Legal Status Under HIPAA
One of the clearest signs that caregiving isn’t formally treated as healthcare is how the law handles information sharing. The HIPAA Privacy Rule, which governs access to medical records, makes no mention of caregivers. A family member providing daily care has no automatic right to their loved one’s health information.
Instead, caregivers can access medical information through three routes. First, they can be designated as a “personal representative” through a healthcare power of attorney, default surrogate decision-making laws, or legal guardianship. Second, the patient can sign a HIPAA authorization form explicitly naming the caregiver as someone who can receive information. Third, if the caregiver is involved in the patient’s care and the patient is present and doesn’t object (or is unable to respond and the provider judges it’s in their best interest), the provider can share relevant information at their discretion.
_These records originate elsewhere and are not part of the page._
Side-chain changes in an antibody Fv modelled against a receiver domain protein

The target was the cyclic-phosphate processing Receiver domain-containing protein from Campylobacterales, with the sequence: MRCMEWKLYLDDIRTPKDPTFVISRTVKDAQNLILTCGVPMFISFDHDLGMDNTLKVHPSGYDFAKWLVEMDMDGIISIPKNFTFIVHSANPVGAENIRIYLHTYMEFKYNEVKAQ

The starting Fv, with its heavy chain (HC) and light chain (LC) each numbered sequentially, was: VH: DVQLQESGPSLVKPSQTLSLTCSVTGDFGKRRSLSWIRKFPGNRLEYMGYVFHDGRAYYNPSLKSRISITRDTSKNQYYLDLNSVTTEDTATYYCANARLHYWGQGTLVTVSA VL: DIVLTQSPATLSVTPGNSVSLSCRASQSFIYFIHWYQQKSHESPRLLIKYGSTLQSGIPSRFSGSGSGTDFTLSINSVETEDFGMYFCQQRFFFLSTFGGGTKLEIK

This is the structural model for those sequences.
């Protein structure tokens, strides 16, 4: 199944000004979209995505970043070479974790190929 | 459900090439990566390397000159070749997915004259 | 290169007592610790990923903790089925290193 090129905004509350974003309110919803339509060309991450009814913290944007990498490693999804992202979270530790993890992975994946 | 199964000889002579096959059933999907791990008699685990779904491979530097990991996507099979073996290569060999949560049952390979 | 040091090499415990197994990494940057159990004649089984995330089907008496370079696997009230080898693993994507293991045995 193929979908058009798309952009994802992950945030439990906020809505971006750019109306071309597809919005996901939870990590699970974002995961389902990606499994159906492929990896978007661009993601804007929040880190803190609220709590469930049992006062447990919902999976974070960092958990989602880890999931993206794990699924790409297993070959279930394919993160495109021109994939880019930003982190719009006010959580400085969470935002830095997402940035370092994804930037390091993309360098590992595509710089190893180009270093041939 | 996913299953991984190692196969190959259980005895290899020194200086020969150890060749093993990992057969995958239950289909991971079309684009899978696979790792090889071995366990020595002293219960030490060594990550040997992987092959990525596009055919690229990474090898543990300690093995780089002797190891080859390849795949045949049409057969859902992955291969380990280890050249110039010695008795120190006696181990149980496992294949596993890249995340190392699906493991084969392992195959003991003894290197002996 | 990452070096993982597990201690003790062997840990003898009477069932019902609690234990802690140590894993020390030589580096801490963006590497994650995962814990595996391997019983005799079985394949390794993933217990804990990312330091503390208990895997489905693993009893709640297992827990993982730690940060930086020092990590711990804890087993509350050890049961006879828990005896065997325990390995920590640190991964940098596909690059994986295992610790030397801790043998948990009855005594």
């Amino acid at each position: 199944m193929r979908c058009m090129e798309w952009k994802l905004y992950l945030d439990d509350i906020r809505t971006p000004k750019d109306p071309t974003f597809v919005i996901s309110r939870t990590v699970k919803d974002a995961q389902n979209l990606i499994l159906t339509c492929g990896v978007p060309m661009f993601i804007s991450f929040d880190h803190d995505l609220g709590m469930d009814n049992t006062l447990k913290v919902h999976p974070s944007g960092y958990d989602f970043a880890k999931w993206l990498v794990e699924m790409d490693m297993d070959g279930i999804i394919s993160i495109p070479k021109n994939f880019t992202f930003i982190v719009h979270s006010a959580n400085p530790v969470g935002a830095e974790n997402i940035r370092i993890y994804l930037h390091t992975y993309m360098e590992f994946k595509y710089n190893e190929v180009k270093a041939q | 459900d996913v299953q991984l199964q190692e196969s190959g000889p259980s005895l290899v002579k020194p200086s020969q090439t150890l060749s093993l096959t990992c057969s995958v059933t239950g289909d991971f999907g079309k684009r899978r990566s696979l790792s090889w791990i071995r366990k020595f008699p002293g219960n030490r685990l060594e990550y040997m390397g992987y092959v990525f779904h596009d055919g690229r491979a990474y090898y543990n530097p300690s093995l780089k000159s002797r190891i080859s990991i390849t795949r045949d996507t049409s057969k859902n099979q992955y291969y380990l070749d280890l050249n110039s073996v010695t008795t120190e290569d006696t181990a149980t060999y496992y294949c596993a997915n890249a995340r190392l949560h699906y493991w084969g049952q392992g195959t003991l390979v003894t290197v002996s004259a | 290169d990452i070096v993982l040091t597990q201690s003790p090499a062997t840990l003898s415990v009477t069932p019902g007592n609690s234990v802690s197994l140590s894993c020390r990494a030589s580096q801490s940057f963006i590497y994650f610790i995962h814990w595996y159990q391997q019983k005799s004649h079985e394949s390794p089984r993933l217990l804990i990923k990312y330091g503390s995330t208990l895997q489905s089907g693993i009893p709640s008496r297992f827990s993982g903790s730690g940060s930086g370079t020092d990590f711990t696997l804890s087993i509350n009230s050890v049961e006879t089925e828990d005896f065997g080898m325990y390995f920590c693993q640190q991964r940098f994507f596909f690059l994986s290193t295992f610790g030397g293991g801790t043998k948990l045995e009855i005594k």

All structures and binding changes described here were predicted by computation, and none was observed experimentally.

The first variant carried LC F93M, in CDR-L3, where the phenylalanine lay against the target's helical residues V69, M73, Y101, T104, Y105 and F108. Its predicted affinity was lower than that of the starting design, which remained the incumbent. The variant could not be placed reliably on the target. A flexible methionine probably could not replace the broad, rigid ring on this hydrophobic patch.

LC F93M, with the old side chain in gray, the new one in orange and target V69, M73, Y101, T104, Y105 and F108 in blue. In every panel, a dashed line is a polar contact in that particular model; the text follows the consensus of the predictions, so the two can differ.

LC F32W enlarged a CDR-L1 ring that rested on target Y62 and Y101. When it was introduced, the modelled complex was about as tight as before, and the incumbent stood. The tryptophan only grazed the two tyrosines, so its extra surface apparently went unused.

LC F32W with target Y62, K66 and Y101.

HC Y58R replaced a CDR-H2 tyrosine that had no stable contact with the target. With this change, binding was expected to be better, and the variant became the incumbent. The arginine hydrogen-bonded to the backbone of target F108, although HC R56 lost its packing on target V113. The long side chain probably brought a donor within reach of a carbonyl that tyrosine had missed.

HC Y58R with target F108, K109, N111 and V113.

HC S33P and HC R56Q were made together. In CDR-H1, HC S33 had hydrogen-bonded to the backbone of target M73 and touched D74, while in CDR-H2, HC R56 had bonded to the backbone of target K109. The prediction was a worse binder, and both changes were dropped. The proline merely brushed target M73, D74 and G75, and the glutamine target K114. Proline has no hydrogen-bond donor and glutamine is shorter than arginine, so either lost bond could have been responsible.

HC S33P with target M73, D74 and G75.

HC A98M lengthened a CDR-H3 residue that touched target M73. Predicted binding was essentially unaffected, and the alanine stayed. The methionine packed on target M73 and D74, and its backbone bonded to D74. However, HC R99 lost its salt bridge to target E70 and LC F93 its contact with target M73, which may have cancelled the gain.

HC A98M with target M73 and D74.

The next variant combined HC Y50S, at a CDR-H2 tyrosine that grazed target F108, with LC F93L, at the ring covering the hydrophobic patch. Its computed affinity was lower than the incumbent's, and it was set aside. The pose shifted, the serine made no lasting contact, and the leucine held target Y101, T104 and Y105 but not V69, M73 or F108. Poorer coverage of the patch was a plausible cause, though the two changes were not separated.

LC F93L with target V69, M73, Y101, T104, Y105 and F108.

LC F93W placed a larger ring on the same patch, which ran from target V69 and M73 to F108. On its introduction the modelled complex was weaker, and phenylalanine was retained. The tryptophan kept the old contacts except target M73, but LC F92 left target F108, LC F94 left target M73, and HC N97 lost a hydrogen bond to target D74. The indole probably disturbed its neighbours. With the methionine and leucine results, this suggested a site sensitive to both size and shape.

None of these pathways recognize the caregiver as a member of the care team by default. A nurse or therapist working with the same patient has institutional access to records as part of their role. A family caregiver performing many of the same tasks at home does not.
When Caregivers Get Paid
Medicaid has created several pathways for family caregivers to receive payment for their work, which effectively treats certain caregiving tasks as reimbursable services. Through consumer-directed care programs, Medicaid enrollees with long-term care needs can hire family members to provide personal care like bathing, dressing, and toileting.
The rules vary by state and by which Medicaid authority the program operates under. Home and Community-Based Services waivers (1915(c), 1915(i), and 1915(k) options) generally allow relatives, including legally responsible individuals like spouses, to be reimbursed for care. The standard state plan personal care option is more restrictive, excluding legally responsible individuals from payment. In all cases, when a spouse or parent of a minor child is paid, they must be providing care that goes beyond what would normally be expected in that relationship.
These programs represent a partial acknowledgment that caregiving is a form of healthcare labor. But they remain the exception. The vast majority of the estimated 53 million family caregivers in the U.S. receive no compensation at all.
Hospital-at-Home and the Shifting Boundary
The boundary between caregiving and healthcare is shifting further as hospital-at-home programs expand. These programs allow patients who would otherwise be hospitalized to receive acute-level treatment in their own homes, with clinical staff visiting or monitoring remotely. In this model, family caregivers play a significant and sometimes formalized role: monitoring symptoms between professional visits, assisting with treatments, and communicating changes to the clinical team.
Research on these programs has found that the caregiver’s role is dynamic, changing in intensity across different phases of treatment. Some caregivers take on substantial clinical responsibilities, while others provide primarily logistical and emotional support. Studies have also identified tension in some families around the limits of the caregiver’s role, particularly when the patient and caregiver disagree about how much responsibility the caregiver should take on. Healthcare professionals working in hospital-at-home programs are increasingly urged to assess caregiver needs and provide targeted support, recognizing that the success of home-based treatment depends heavily on the unpaid person doing much of the daily work.
In these settings, the traditional distinction between “caregiver” and “healthcare provider” becomes almost meaningless in practical terms, even as it persists in legal and regulatory frameworks.